James Packer was allowed off the PBL leash for a major interview in the weekend edition of The Australian Financial Review
(which at times seems like the staff journal for PBL), where he talks
up the gaming business and the attractions of Macau. No mention of
Fairfax and there’s an obvious lack of interest in the future of the
Nine Network and free to air TV.
But the one comment that was laughable was his sledging of the Ten Network and Nick Falloon, the station’s executive chairman:
I’d hate to be [Ten executive chairman] Nick Falloon, I’d
be going to bed in a cold sweat each night. Not because of something he
has done or not done. In fact he is a world class television executive.

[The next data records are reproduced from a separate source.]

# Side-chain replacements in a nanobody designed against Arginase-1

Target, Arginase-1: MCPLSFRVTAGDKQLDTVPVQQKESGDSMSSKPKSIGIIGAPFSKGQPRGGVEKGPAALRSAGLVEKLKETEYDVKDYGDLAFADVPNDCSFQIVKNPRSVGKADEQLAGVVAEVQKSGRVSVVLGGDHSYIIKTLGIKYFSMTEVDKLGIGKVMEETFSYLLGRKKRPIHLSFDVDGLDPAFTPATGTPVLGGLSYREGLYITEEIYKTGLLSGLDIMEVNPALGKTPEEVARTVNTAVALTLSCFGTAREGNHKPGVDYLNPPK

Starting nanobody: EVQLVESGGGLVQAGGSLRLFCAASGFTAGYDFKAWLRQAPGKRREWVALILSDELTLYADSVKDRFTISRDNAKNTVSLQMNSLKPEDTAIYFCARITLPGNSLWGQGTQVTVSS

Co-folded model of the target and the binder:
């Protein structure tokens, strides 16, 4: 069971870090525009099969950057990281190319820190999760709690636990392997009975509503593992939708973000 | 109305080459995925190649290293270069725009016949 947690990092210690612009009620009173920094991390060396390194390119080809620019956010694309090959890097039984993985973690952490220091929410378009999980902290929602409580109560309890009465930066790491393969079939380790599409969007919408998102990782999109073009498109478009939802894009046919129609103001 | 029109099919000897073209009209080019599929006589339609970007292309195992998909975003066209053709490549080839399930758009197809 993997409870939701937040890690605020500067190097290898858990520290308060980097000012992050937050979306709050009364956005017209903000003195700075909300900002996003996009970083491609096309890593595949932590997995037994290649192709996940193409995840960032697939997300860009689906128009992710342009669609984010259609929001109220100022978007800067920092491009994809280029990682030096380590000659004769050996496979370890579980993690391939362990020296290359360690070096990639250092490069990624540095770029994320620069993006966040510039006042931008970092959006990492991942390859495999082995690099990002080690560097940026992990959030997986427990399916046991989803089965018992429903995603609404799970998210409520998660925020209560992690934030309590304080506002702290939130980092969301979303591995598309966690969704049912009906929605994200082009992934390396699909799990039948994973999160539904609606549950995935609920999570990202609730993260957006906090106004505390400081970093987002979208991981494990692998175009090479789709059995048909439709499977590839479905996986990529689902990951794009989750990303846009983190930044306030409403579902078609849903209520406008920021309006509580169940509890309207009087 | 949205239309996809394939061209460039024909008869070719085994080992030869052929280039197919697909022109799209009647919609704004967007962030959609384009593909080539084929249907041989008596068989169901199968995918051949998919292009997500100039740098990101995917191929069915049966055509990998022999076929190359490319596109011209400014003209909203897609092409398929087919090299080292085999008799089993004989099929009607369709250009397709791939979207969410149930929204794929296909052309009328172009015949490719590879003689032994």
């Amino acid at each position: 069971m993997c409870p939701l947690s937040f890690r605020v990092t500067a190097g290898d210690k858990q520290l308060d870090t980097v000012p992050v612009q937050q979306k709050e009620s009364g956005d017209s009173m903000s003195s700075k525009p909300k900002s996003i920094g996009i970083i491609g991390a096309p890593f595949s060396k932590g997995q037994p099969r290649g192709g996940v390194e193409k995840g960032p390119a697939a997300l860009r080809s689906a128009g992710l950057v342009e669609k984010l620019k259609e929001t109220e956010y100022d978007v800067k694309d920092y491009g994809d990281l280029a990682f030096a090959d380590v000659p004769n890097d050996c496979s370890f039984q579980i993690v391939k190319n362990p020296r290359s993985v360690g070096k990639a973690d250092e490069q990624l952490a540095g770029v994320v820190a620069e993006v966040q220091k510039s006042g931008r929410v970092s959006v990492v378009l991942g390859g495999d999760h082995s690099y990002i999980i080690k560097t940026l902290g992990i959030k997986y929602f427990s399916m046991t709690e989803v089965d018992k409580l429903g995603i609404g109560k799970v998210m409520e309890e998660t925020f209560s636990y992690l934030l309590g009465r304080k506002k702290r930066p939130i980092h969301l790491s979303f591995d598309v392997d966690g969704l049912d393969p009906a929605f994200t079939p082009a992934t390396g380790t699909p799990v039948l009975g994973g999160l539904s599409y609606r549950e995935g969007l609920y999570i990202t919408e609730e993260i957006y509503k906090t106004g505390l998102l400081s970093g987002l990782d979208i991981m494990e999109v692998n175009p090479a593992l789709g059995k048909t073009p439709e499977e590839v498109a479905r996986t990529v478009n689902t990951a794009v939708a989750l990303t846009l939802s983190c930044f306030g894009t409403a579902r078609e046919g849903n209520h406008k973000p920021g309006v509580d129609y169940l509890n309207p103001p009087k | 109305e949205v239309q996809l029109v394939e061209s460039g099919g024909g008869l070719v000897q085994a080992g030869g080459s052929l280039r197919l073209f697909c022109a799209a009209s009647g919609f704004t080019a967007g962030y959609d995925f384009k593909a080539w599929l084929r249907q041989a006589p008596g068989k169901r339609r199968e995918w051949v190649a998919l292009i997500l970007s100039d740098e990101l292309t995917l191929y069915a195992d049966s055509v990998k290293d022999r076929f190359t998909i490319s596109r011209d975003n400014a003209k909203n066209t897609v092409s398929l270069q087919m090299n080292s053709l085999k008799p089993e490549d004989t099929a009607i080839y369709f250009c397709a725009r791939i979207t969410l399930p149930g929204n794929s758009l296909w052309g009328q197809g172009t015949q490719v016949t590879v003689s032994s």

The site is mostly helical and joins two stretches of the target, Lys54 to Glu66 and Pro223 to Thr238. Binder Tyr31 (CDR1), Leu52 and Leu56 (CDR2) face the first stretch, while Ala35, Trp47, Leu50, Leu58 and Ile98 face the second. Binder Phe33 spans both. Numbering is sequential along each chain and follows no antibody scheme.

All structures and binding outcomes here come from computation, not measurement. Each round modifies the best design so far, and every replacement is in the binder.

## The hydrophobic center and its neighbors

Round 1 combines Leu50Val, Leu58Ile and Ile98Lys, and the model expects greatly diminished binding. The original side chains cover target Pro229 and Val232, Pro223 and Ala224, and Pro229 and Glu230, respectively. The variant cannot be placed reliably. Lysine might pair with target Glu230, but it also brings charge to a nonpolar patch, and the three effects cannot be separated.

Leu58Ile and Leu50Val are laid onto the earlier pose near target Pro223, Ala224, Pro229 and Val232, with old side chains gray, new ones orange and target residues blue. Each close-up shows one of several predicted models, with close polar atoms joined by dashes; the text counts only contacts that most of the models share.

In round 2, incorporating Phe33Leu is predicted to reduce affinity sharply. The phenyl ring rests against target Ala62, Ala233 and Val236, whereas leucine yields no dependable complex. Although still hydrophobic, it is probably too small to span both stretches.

But to have 100 per cent of your business in free to air TV, in one
platform, in a platform which has enormous challenges. We don’t have
that problem.
Now that’s a gratuitous sledge on the
part of Packer junior, perhaps with One.Tel in mind. After all, he
sacked Nick Falloon as PBL CEO for being “too negative” about One.Tel,
among other things. Young James knows that if he had listened to
Falloon, he wouldn’t be facing a stretch in the witness box being
monstered by David Williams SC, the clever counsel for Rich and
Silbermann who has managed to leave the impression at times that it’s
PBL on trial and not his clients.
Falloon was flicked by Packer
in early 2001 and within four months, One.Tel had collapsed and PBL had
lost hundreds of millions of dollars.
Besides, with the lowest
cost base in the TV industry by far, Ten will survive in anything but a
near collapse of the economic environment. The Packers and PBL still
want Nine to have the gross profit margins Ten has (currently 37.6%,
compared with 23% or so for Nine) and not the other way round.